▶ **THE PROBLEM**:
Write out exactly the lines below starting at the one containing "# Fitting an antibody to a PepSY domain" and ending at the one containing "## 2. Heavy P103I + S104P". Omit every picture.

[Records from a collection]
++++++
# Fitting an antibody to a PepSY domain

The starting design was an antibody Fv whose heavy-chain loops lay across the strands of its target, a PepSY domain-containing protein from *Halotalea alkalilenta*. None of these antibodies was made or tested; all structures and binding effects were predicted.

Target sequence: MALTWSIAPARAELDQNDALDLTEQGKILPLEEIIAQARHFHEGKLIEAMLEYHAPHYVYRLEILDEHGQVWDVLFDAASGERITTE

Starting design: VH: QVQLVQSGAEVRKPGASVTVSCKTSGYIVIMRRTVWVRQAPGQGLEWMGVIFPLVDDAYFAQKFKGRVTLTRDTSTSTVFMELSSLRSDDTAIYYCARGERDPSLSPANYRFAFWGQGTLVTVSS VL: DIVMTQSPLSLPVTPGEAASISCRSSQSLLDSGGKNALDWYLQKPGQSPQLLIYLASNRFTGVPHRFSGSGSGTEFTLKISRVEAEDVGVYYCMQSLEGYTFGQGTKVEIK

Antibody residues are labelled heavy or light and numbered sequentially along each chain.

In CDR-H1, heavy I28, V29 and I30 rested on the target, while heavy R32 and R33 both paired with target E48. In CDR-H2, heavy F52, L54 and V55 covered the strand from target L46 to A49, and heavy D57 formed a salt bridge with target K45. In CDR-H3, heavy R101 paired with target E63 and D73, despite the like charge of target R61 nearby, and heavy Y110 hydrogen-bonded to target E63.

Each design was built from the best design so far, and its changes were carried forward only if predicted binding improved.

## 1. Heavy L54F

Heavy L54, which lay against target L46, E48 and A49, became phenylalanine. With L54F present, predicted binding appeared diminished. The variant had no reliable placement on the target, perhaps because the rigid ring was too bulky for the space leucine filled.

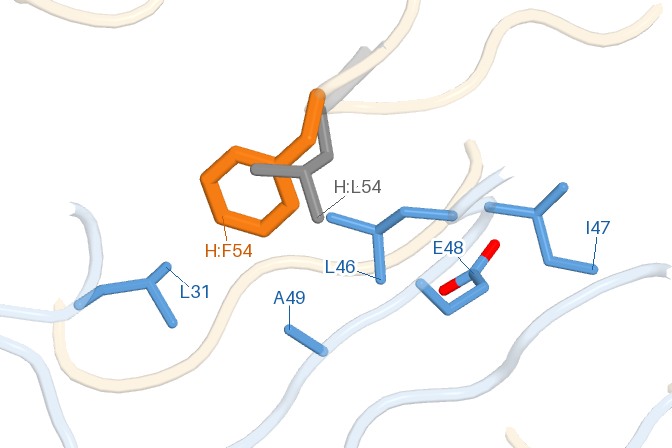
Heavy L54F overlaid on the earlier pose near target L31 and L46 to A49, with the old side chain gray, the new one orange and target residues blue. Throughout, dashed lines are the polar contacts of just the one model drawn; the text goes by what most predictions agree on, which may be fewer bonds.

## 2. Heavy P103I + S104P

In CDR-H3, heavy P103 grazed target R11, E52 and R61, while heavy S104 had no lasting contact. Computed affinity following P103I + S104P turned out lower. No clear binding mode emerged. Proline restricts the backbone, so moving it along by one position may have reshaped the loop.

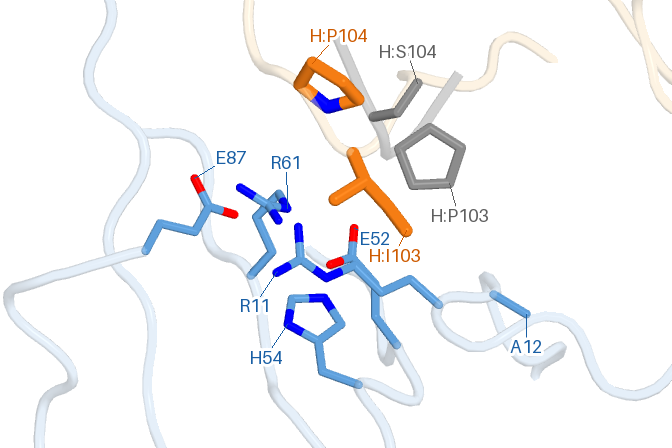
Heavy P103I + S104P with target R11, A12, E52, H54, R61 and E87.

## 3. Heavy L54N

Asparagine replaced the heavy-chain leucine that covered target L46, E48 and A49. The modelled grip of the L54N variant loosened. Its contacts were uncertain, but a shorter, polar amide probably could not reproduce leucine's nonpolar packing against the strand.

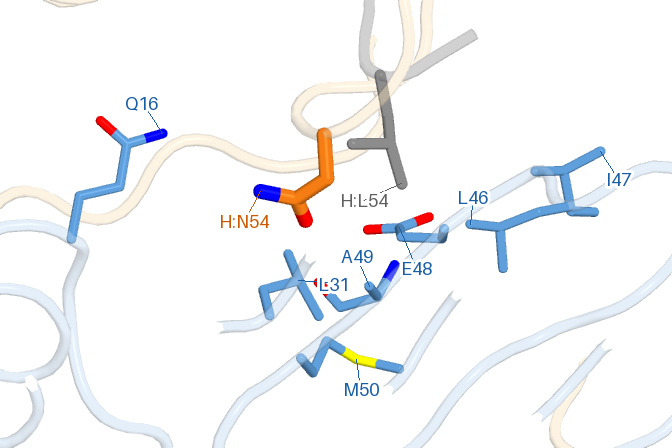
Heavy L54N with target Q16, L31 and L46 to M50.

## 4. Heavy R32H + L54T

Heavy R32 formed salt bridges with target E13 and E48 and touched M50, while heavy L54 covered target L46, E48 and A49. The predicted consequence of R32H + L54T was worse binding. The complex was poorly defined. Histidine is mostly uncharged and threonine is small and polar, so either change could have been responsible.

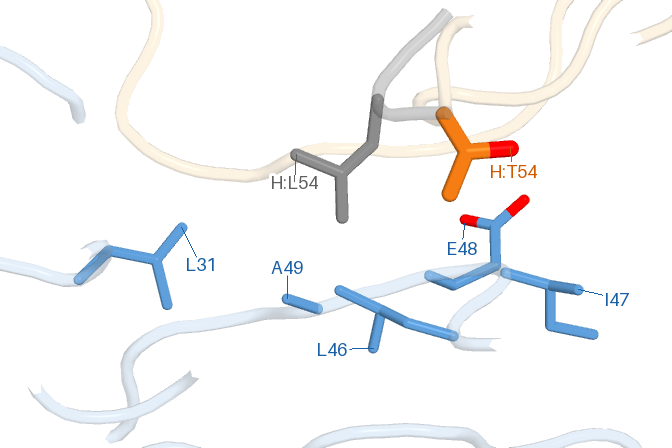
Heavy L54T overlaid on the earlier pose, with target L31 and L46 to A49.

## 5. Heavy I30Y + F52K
++++++
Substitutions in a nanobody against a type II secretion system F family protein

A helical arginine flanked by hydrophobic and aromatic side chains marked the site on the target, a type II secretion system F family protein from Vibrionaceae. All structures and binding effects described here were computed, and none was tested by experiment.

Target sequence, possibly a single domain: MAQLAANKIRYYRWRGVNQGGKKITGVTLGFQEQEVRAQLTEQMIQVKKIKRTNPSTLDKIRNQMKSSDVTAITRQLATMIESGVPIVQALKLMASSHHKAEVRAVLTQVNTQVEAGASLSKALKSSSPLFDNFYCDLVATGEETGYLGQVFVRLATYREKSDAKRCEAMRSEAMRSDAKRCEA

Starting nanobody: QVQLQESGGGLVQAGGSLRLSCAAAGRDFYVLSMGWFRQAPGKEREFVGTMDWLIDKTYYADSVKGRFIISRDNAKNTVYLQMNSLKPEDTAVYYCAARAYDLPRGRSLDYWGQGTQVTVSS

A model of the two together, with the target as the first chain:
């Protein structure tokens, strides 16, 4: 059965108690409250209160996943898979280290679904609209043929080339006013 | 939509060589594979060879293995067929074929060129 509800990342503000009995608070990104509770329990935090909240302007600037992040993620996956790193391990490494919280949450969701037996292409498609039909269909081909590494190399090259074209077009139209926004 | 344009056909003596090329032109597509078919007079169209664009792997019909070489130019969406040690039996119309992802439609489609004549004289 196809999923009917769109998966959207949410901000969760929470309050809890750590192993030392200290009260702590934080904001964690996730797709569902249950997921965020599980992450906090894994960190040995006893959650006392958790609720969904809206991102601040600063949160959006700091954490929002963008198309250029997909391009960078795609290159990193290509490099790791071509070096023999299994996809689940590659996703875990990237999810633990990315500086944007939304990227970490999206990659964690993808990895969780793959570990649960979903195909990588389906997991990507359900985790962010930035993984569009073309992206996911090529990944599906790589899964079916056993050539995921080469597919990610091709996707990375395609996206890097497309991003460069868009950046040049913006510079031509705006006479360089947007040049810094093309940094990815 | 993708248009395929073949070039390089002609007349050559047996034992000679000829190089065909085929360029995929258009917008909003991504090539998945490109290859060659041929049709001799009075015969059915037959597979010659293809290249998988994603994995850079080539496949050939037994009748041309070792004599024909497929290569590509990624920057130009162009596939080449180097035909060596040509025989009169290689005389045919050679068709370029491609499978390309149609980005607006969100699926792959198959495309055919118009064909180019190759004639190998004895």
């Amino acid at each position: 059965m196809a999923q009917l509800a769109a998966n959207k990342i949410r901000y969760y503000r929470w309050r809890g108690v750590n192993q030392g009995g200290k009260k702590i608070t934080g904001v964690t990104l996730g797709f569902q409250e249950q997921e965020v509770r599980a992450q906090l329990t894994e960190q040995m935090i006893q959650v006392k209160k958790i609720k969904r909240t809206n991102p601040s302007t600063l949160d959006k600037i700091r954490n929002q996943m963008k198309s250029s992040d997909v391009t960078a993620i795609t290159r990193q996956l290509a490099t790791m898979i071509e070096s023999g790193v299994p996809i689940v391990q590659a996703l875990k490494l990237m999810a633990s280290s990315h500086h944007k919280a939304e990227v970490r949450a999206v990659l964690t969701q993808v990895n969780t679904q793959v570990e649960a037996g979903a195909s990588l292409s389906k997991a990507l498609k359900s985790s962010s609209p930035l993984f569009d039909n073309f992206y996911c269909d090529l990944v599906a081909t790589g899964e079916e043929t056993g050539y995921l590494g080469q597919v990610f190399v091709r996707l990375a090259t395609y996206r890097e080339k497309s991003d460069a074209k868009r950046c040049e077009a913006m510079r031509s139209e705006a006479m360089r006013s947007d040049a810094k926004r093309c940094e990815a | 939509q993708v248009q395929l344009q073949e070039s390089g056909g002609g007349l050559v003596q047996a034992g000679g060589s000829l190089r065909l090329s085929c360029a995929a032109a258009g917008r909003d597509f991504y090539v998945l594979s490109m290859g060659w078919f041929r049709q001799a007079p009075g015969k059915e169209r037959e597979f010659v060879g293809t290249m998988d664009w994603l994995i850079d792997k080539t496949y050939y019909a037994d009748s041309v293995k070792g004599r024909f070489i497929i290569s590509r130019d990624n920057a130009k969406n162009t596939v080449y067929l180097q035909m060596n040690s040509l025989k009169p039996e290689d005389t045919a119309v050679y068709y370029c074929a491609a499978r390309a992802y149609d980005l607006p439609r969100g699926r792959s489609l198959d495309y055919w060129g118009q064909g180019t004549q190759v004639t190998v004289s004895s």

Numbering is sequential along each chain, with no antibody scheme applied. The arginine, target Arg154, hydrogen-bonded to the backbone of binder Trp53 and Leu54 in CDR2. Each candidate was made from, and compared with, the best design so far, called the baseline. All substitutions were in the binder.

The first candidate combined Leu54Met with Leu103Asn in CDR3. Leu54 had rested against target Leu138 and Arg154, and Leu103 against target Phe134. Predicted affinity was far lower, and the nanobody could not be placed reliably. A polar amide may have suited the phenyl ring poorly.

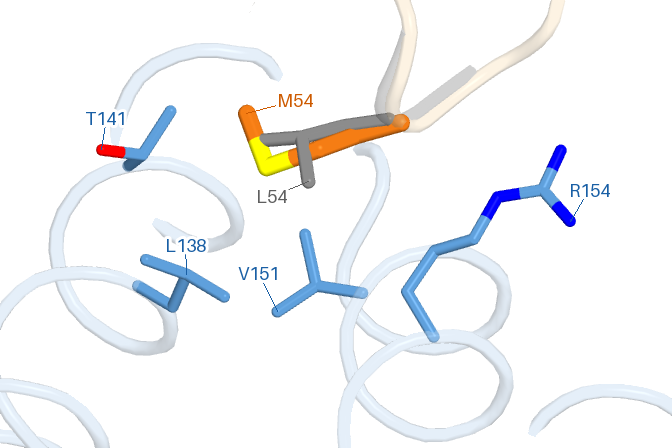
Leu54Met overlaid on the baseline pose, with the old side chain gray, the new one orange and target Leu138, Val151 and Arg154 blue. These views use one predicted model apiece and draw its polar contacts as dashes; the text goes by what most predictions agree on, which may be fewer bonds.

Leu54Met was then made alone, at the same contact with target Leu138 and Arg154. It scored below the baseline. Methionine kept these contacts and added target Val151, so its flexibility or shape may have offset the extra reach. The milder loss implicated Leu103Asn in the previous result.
++++++
▶ **OUTPUT BELOW**:
# Fitting an antibody to a PepSY domain

The starting design was an antibody Fv whose heavy-chain loops lay across the strands of its target, a PepSY domain-containing protein from *Halotalea alkalilenta*. None of these antibodies was made or tested; all structures and binding effects were predicted.

Target sequence: MALTWSIAPARAELDQNDALDLTEQGKILPLEEIIAQARHFHEGKLIEAMLEYHAPHYVYRLEILDEHGQVWDVLFDAASGERITTE

Starting design: VH: QVQLVQSGAEVRKPGASVTVSCKTSGYIVIMRRTVWVRQAPGQGLEWMGVIFPLVDDAYFAQKFKGRVTLTRDTSTSTVFMELSSLRSDDTAIYYCARGERDPSLSPANYRFAFWGQGTLVTVSS VL: DIVMTQSPLSLPVTPGEAASISCRSSQSLLDSGGKNALDWYLQKPGQSPQLLIYLASNRFTGVPHRFSGSGSGTEFTLKISRVEAEDVGVYYCMQSLEGYTFGQGTKVEIK

Antibody residues are labelled heavy or light and numbered sequentially along each chain.

In CDR-H1, heavy I28, V29 and I30 rested on the target, while heavy R32 and R33 both paired with target E48. In CDR-H2, heavy F52, L54 and V55 covered the strand from target L46 to A49, and heavy D57 formed a salt bridge with target K45. In CDR-H3, heavy R101 paired with target E63 and D73, despite the like charge of target R61 nearby, and heavy Y110 hydrogen-bonded to target E63.

Each design was built from the best design so far, and its changes were carried forward only if predicted binding improved.

## 1. Heavy L54F

Heavy L54, which lay against target L46, E48 and A49, became phenylalanine. With L54F present, predicted binding appeared diminished. The variant had no reliable placement on the target, perhaps because the rigid ring was too bulky for the space leucine filled.

Heavy L54F overlaid on the earlier pose near target L31 and L46 to A49, with the old side chain gray, the new one orange and target residues blue. Throughout, dashed lines are the polar contacts of just the one model drawn; the text goes by what most predictions agree on, which may be fewer bonds.

## 2. Heavy P103I + S104P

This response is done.